■ **What to work on**
Word for word, restate the records that come next, omitting the images.
(Data for processing Opens)
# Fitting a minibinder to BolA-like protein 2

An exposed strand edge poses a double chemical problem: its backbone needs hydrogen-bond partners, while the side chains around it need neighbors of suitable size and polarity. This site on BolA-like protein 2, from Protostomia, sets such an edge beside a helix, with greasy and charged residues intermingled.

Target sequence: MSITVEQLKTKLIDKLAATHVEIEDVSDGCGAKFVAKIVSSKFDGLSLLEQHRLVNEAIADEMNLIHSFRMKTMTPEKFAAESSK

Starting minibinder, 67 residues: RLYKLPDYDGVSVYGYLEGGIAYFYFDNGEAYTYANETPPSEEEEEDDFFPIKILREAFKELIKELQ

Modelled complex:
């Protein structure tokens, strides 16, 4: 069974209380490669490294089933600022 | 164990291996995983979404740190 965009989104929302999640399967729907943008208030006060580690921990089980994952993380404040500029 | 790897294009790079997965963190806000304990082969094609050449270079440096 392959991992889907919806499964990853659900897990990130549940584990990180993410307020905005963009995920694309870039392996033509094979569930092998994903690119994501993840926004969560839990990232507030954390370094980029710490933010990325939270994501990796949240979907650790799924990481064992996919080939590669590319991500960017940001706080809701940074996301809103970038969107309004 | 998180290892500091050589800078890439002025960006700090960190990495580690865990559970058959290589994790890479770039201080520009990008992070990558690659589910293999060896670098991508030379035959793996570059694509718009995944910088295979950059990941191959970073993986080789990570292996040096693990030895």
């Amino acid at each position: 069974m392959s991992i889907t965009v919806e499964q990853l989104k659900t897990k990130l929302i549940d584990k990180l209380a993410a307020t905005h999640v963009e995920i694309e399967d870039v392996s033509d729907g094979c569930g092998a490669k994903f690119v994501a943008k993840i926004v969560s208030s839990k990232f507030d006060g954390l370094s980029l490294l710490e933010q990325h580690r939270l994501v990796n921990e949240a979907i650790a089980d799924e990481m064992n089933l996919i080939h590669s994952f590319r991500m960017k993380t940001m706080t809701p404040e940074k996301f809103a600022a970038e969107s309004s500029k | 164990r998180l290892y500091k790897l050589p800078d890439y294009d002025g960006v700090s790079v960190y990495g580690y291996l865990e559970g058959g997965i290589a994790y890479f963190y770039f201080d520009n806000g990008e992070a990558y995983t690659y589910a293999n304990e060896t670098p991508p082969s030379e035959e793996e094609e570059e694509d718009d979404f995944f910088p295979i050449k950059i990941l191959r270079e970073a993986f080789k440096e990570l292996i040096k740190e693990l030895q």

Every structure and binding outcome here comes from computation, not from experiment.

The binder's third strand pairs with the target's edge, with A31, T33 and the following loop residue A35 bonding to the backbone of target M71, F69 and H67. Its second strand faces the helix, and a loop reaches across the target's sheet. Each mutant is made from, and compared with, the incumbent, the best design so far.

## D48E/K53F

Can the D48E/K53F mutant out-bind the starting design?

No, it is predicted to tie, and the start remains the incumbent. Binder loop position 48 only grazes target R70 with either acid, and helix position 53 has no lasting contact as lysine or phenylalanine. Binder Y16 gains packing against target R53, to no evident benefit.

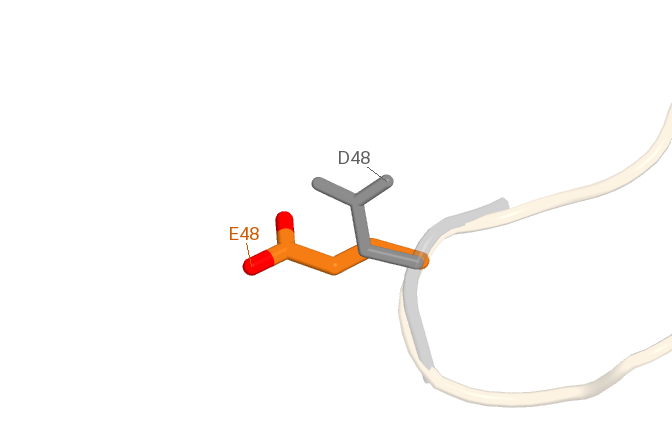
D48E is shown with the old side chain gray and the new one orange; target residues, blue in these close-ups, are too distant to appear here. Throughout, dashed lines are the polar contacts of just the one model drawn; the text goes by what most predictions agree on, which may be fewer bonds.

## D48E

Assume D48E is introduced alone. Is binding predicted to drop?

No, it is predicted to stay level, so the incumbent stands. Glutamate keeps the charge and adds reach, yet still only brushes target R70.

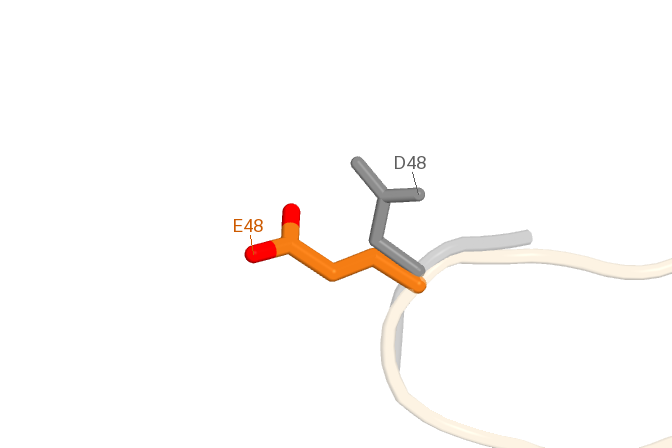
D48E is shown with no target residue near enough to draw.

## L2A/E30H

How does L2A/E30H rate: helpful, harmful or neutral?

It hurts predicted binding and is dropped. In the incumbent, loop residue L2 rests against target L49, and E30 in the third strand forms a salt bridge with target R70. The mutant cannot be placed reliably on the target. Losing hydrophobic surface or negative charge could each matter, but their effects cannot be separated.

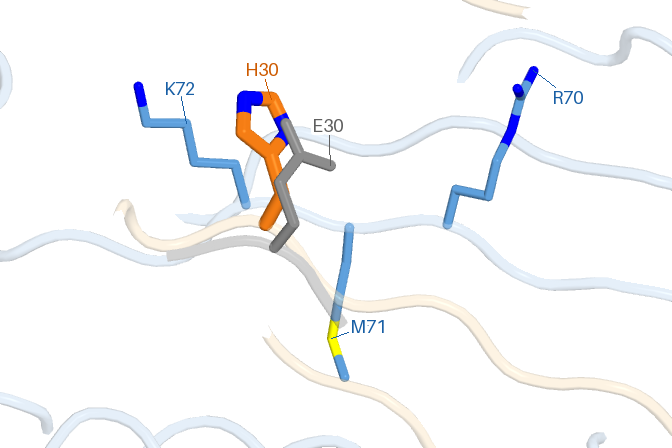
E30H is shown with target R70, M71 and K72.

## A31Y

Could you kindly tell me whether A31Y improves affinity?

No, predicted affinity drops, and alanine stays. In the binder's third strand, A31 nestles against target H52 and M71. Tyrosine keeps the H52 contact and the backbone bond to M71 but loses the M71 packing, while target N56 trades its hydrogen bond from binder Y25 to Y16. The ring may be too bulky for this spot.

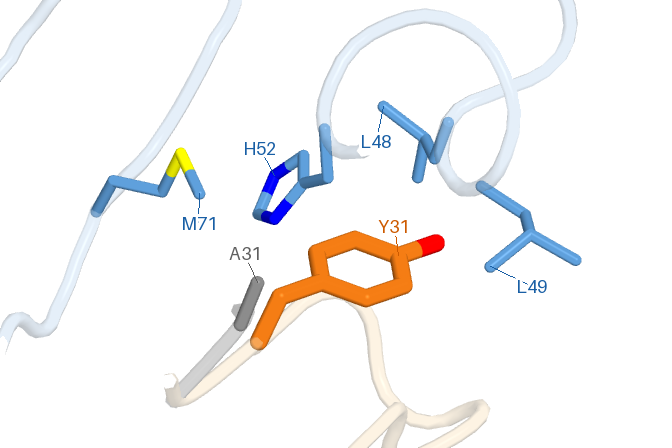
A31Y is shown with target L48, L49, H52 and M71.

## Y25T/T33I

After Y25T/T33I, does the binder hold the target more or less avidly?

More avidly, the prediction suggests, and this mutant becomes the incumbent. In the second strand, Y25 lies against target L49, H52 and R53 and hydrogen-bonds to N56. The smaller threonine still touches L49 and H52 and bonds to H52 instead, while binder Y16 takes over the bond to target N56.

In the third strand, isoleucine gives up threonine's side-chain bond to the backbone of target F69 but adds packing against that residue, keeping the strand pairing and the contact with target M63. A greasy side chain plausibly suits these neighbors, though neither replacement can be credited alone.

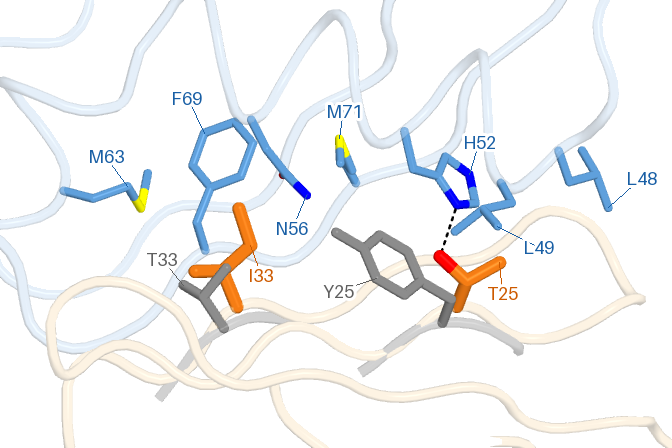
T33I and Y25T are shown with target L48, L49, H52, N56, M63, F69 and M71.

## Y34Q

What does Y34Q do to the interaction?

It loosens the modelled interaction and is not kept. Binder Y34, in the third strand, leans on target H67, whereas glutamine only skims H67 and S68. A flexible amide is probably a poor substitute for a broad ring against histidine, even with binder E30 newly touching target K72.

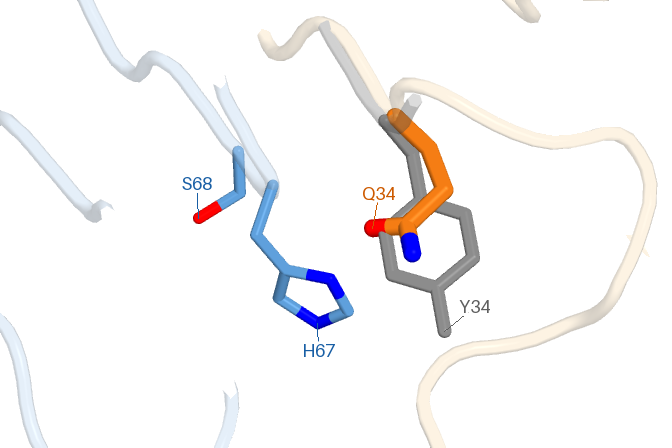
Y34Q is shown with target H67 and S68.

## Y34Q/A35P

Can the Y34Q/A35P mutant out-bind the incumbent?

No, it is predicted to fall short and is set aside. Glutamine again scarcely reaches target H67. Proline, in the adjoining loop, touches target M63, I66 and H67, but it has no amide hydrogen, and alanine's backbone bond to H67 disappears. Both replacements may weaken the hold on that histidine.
(Data for processing Closes)
■ **Output of the exercise**
# Fitting a minibinder to BolA-like protein 2

An exposed strand edge poses a double chemical problem: its backbone needs hydrogen-bond partners, while the side chains around it need neighbors of suitable size and polarity. This site on BolA-like protein 2, from Protostomia, sets such an edge beside a helix, with greasy and charged residues intermingled.

Target sequence: MSITVEQLKTKLIDKLAATHVEIEDVSDGCGAKFVAKIVSSKFDGLSLLEQHRLVNEAIADEMNLIHSFRMKTMTPEKFAAESSK

Starting minibinder, 67 residues: RLYKLPDYDGVSVYGYLEGGIAYFYFDNGEAYTYANETPPSEEEEEDDFFPIKILREAFKELIKELQ

Modelled complex:
């Protein structure tokens, strides 16, 4: 069974209380490669490294089933600022 | 164990291996995983979404740190 965009989104929302999640399967729907943008208030006060580690921990089980994952993380404040500029 | 790897294009790079997965963190806000304990082969094609050449270079440096 392959991992889907919806499964990853659900897990990130549940584990990180993410307020905005963009995920694309870039392996033509094979569930092998994903690119994501993840926004969560839990990232507030954390370094980029710490933010990325939270994501990796949240979907650790799924990481064992996919080939590669590319991500960017940001706080809701940074996301809103970038969107309004 | 998180290892500091050589800078890439002025960006700090960190990495580690865990559970058959290589994790890479770039201080520009990008992070990558690659589910293999060896670098991508030379035959793996570059694509718009995944910088295979950059990941191959970073993986080789990570292996040096693990030895």
């Amino acid at each position: 069974m392959s991992i889907t965009v919806e499964q990853l989104k659900t897990k990130l929302i549940d584990k990180l209380a993410a307020t905005h999640v963009e995920i694309e399967d870039v392996s033509d729907g094979c569930g092998a490669k994903f690119v994501a943008k993840i926004v969560s208030s839990k990232f507030d006060g954390l370094s980029l490294l710490e933010q990325h580690r939270l994501v990796n921990e949240a979907i650790a089980d799924e990481m064992n089933l996919i080939h590669s994952f590319r991500m960017k993380t940001m706080t809701p404040e940074k996301f809103a600022a970038e969107s309004s500029k | 164990r998180l290892y500091k790897l050589p800078d890439y294009d002025g960006v700090s790079v960190y990495g580690y291996l865990e559970g058959g997965i290589a994790y890479f963190y770039f201080d520009n806000g990008e992070a990558y995983t690659y589910a293999n304990e060896t670098p991508p082969s030379e035959e793996e094609e570059e694509d718009d979404f995944f910088p295979i050449k950059i990941l191959r270079e970073a993986f080789k440096e990570l292996i040096k740190e693990l030895q």

Every structure and binding outcome here comes from computation, not from experiment.

The binder's third strand pairs with the target's edge, with A31, T33 and the following loop residue A35 bonding to the backbone of target M71, F69 and H67. Its second strand faces the helix, and a loop reaches across the target's sheet. Each mutant is made from, and compared with, the incumbent, the best design so far.

## D48E/K53F

Can the D48E/K53F mutant out-bind the starting design?

No, it is predicted to tie, and the start remains the incumbent. Binder loop position 48 only grazes target R70 with either acid, and helix position 53 has no lasting contact as lysine or phenylalanine. Binder Y16 gains packing against target R53, to no evident benefit.

D48E is shown with the old side chain gray and the new one orange; target residues, blue in these close-ups, are too distant to appear here. Throughout, dashed lines are the polar contacts of just the one model drawn; the text goes by what most predictions agree on, which may be fewer bonds.

## D48E

Assume D48E is introduced alone. Is binding predicted to drop?

No, it is predicted to stay level, so the incumbent stands. Glutamate keeps the charge and adds reach, yet still only brushes target R70.

D48E is shown with no target residue near enough to draw.

## L2A/E30H

How does L2A/E30H rate: helpful, harmful or neutral?

It hurts predicted binding and is dropped. In the incumbent, loop residue L2 rests against target L49, and E30 in the third strand forms a salt bridge with target R70. The mutant cannot be placed reliably on the target. Losing hydrophobic surface or negative charge could each matter, but their effects cannot be separated.

E30H is shown with target R70, M71 and K72.

## A31Y

Could you kindly tell me whether A31Y improves affinity?

No, predicted affinity drops, and alanine stays. In the binder's third strand, A31 nestles against target H52 and M71. Tyrosine keeps the H52 contact and the backbone bond to M71 but loses the M71 packing, while target N56 trades its hydrogen bond from binder Y25 to Y16. The ring may be too bulky for this spot.

A31Y is shown with target L48, L49, H52 and M71.

## Y25T/T33I

After Y25T/T33I, does the binder hold the target more or less avidly?

More avidly, the prediction suggests, and this mutant becomes the incumbent. In the second strand, Y25 lies against target L49, H52 and R53 and hydrogen-bonds to N56. The smaller threonine still touches L49 and H52 and bonds to H52 instead, while binder Y16 takes over the bond to target N56.

In the third strand, isoleucine gives up threonine's side-chain bond to the backbone of target F69 but adds packing against that residue, keeping the strand pairing and the contact with target M63. A greasy side chain plausibly suits these neighbors, though neither replacement can be credited alone.

T33I and Y25T are shown with target L48, L49, H52, N56, M63, F69 and M71.

## Y34Q

What does Y34Q do to the interaction?

It loosens the modelled interaction and is not kept. Binder Y34, in the third strand, leans on target H67, whereas glutamine only skims H67 and S68. A flexible amide is probably a poor substitute for a broad ring against histidine, even with binder E30 newly touching target K72.

Y34Q is shown with target H67 and S68.

## Y34Q/A35P

Can the Y34Q/A35P mutant out-bind the incumbent?

No, it is predicted to fall short and is set aside. Glutamine again scarcely reaches target H67. Proline, in the adjoining loop, touches target M63, I66 and H67, but it has no amide hydrogen, and alanine's backbone bond to H67 disappears. Both replacements may weaken the hold on that histidine.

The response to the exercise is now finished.